The guidelines stipulate that embryonic cells used in research would be taken only from those made for fertility treatment that would otherwise be discarded. Research on cloning humans or creating sperm and ova is strictly banned.

ISRAEL:
There is no law regulating stem cell research in Israel and embryo destruction for stem cell research is allowed. Scientists announced this month that they succeeded for the first time in growing heart cells from human embryonic stem cells.

The heart cells can beat spontaneously, according to a report published in the Journal of Clinical Investigation. In 1999, a law was passed prohibiting cloning humans for five years.

AUSTRALIA:
In June, Australian federal and state health ministers agreed to draw up laws banning cloning nationwide, but they could not reach consensus on the issue of stem cell research. As a compromise, they agreed to consult with community and research groups before meeting again to develop a nationwide policy.

There are currently bans on cloning in three of Australia's six states and another two are considering legislation. However, all the legislation differs in its approach to stem cell research, which is legal in parts of the country.

CHINA:
Research on embryonic tissue is generally banned in China, according to the Chinese Health Ministry. However, the study of stem cells drawn from the umbilical cord and afterbirth is permitted. Chinese institutions are very aggressive in many areas of genetic research and regulation is somewhat lax.

SINGAPORE:
Stem cell research is ongoing in Singapore, according to Shirlene Sharmini, a spokeswoman at Singapore's National University Hospital. Earlier this year, the government appointed a panel of experts on philosophy, science and law to study ethical and moral questions regarding biotechnology research.

The government last year earmarked million to promote what it calls "life sciences" research in the private sector.

(cnn.com)

Stem Cells And Cloning
In theory, embryonic stem cells could be used to replace any part of the body damaged by accident or illness. That could lead to cures for such recalcitrant diseases as Parkinson's, Alzheimer's and diabetes.
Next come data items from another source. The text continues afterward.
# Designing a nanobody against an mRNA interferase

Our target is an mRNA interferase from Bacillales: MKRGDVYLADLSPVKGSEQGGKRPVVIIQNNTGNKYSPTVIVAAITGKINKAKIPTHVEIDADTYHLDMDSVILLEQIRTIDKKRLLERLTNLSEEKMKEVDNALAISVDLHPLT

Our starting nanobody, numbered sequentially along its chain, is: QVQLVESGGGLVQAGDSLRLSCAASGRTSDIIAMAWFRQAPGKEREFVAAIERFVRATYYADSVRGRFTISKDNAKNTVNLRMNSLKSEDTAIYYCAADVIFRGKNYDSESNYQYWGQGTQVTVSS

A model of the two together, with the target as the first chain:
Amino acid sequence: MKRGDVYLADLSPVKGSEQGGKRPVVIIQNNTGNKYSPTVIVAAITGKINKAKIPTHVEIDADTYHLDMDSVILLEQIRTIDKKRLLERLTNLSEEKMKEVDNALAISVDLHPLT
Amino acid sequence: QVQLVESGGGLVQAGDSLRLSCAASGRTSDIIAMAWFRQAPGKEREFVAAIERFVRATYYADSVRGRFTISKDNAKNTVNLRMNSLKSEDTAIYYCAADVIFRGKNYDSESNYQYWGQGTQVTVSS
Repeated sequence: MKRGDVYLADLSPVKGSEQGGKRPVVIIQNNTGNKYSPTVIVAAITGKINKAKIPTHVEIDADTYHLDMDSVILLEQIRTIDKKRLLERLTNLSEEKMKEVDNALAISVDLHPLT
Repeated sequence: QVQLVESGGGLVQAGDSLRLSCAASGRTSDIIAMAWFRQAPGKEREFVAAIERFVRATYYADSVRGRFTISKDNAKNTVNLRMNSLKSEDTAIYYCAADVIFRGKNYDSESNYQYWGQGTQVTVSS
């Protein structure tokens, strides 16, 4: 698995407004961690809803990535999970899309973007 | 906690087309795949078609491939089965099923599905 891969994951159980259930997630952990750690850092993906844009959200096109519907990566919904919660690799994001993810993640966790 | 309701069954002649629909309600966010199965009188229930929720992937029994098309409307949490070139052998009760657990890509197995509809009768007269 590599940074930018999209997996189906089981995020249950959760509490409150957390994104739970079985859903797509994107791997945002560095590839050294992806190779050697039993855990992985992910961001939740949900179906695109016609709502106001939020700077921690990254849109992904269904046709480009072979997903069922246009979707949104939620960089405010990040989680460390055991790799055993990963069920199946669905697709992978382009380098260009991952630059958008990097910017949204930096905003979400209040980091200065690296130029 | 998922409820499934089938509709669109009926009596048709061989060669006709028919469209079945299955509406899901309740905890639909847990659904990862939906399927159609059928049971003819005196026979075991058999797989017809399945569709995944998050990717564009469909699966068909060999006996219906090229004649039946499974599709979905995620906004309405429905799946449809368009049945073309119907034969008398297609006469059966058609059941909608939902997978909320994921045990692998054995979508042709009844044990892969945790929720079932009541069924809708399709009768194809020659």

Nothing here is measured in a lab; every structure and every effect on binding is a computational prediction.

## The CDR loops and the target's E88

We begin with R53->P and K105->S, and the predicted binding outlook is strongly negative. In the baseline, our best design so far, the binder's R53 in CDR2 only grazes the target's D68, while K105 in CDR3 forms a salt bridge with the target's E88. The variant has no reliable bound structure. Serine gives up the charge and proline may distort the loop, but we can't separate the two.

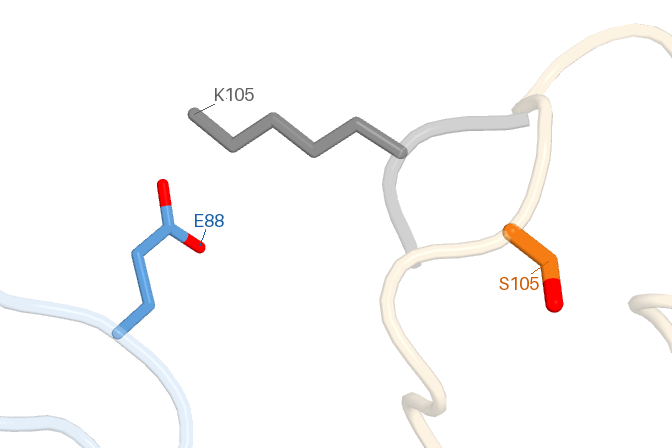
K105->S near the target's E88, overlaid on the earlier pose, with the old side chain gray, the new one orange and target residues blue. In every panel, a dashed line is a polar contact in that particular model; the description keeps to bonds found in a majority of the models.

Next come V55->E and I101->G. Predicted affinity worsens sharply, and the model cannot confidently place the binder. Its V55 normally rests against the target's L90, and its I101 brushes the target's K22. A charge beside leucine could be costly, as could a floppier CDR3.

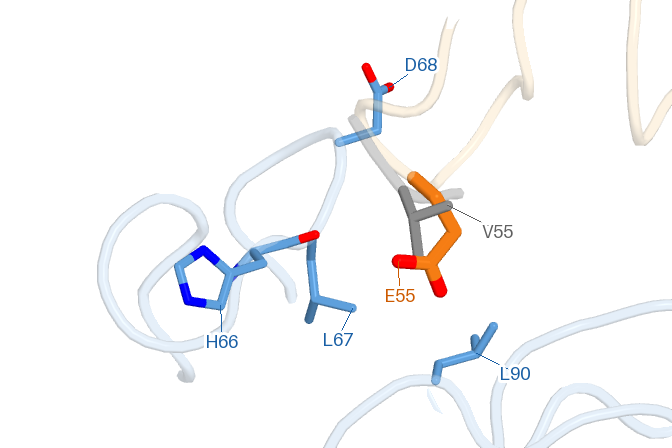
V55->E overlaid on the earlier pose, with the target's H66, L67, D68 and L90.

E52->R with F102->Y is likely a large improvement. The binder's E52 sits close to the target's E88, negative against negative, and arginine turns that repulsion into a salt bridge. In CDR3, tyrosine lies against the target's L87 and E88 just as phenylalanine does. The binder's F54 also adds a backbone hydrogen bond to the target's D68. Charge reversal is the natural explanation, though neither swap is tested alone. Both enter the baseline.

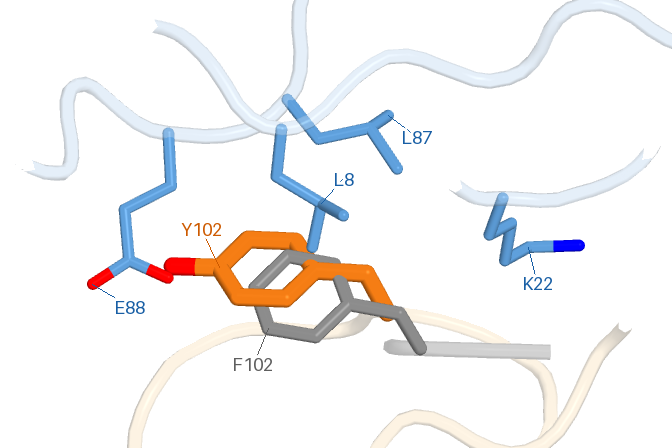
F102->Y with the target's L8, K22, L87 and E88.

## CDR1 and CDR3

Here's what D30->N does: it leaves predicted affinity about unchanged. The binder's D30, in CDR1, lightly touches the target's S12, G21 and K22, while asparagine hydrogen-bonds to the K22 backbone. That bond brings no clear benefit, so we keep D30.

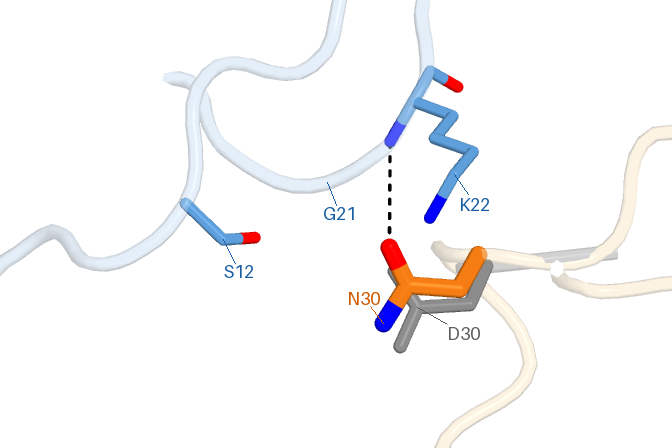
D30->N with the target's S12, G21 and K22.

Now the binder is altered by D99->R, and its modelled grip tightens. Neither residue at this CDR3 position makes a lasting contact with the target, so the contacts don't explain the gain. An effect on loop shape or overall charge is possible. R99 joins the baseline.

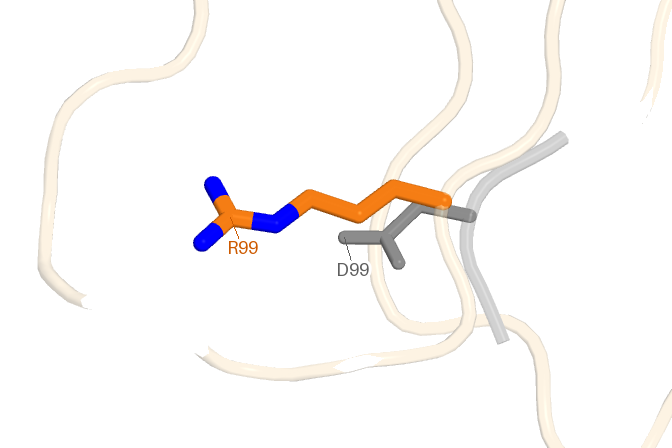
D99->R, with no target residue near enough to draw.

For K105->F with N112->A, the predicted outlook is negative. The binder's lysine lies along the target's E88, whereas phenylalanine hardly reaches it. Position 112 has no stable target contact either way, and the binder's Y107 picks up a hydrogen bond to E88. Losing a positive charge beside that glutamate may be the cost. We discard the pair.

Some scientists believe the cells might eventually allow those who are paralyzed to walk again.

But many feel such medical miracles would be tainted, because scientists must destroy human embryos to make these cells. To those who believe an embryo has the rights of a person, this is akin to murder.

Embryo-derived cells are only one type of stem cell. Others are found in umbilical cord blood, or even in specific organs like bone marrow or the brain. But these other types do not appear to be as flexible as those taken from embryos. Another advantage for the embryonic cells: Unlike other types of cells, they can probably reproduce forever.

Some researchers believe that the process used to clone animals might be important in stem cell research. Researchers would clone one of the patient's own cells. They would destroy the embryo used in the process, creating stem cells that would not be rejected by the patient's body.



Human stem cells hold out the potential of almost unimaginable medical breakthroughs. That's because they're a kind of universal cell that can develop into most of the specialized cells and tissues of the body. And that means new tissues or entire organs could one day be grown in a lab, then used to treat everything from heart disease to spinal cord injuries.